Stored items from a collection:
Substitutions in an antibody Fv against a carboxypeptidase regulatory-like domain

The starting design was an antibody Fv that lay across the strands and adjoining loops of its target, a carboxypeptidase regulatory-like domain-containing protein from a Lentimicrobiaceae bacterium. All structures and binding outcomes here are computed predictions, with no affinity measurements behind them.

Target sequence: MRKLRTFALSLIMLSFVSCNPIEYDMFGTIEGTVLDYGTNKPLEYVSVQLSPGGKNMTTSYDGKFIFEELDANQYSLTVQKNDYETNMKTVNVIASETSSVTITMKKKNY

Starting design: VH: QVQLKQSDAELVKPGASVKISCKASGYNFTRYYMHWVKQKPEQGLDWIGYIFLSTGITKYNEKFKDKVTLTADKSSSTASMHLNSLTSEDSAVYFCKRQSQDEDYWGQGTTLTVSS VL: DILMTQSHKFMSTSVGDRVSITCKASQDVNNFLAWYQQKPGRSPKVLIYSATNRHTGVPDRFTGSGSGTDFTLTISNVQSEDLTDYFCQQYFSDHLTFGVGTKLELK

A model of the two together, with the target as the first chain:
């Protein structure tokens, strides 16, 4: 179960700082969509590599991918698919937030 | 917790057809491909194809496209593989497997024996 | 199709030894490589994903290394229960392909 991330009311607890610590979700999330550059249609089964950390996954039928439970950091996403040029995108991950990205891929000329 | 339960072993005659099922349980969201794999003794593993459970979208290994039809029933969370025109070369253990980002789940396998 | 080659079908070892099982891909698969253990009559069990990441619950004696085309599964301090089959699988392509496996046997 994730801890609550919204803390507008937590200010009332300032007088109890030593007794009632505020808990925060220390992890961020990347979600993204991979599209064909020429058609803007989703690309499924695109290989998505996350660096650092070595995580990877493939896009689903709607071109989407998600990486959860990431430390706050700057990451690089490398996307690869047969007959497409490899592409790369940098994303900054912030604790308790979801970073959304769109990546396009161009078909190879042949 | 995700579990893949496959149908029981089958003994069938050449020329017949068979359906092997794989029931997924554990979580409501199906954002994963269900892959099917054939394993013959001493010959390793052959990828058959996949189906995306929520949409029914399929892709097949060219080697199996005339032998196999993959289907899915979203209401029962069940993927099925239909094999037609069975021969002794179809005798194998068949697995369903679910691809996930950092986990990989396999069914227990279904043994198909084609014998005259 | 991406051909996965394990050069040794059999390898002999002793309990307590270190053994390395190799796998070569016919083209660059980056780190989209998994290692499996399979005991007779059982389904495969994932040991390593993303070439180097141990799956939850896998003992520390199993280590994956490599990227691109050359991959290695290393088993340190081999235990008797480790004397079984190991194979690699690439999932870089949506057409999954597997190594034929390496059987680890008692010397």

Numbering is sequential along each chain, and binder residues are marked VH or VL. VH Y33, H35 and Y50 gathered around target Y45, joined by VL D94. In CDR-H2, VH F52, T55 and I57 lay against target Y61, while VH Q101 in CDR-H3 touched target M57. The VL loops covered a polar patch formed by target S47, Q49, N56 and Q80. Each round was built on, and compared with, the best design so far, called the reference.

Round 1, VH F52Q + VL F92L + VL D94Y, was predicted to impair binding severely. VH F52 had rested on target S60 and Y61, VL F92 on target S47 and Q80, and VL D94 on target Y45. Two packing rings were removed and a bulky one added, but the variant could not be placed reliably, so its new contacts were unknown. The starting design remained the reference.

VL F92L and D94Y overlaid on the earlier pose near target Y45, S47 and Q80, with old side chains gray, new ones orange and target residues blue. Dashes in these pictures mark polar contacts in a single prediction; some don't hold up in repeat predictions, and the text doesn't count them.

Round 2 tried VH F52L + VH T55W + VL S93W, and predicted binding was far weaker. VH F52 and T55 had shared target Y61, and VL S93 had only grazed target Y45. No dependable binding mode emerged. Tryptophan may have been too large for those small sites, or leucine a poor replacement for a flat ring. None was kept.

• Instructions to follow
Each line from the one holding "Round 1, VH" to the end of the entries is to be written out exactly. Skip every line before it.

• Result of the exercise
Round 1, VH F52Q + VL F92L + VL D94Y, was predicted to impair binding severely. VH F52 had rested on target S60 and Y61, VL F92 on target S47 and Q80, and VL D94 on target Y45. Two packing rings were removed and a bulky one added, but the variant could not be placed reliably, so its new contacts were unknown. The starting design remained the reference.

VL F92L and D94Y overlaid on the earlier pose near target Y45, S47 and Q80, with old side chains gray, new ones orange and target residues blue. Dashes in these pictures mark polar contacts in a single prediction; some don't hold up in repeat predictions, and the text doesn't count them.

Round 2 tried VH F52L + VH T55W + VL S93W, and predicted binding was far weaker. VH F52 and T55 had shared target Y61, and VL S93 had only grazed target Y45. No dependable binding mode emerged. Tryptophan may have been too large for those small sites, or leucine a poor replacement for a flat ring. None was kept.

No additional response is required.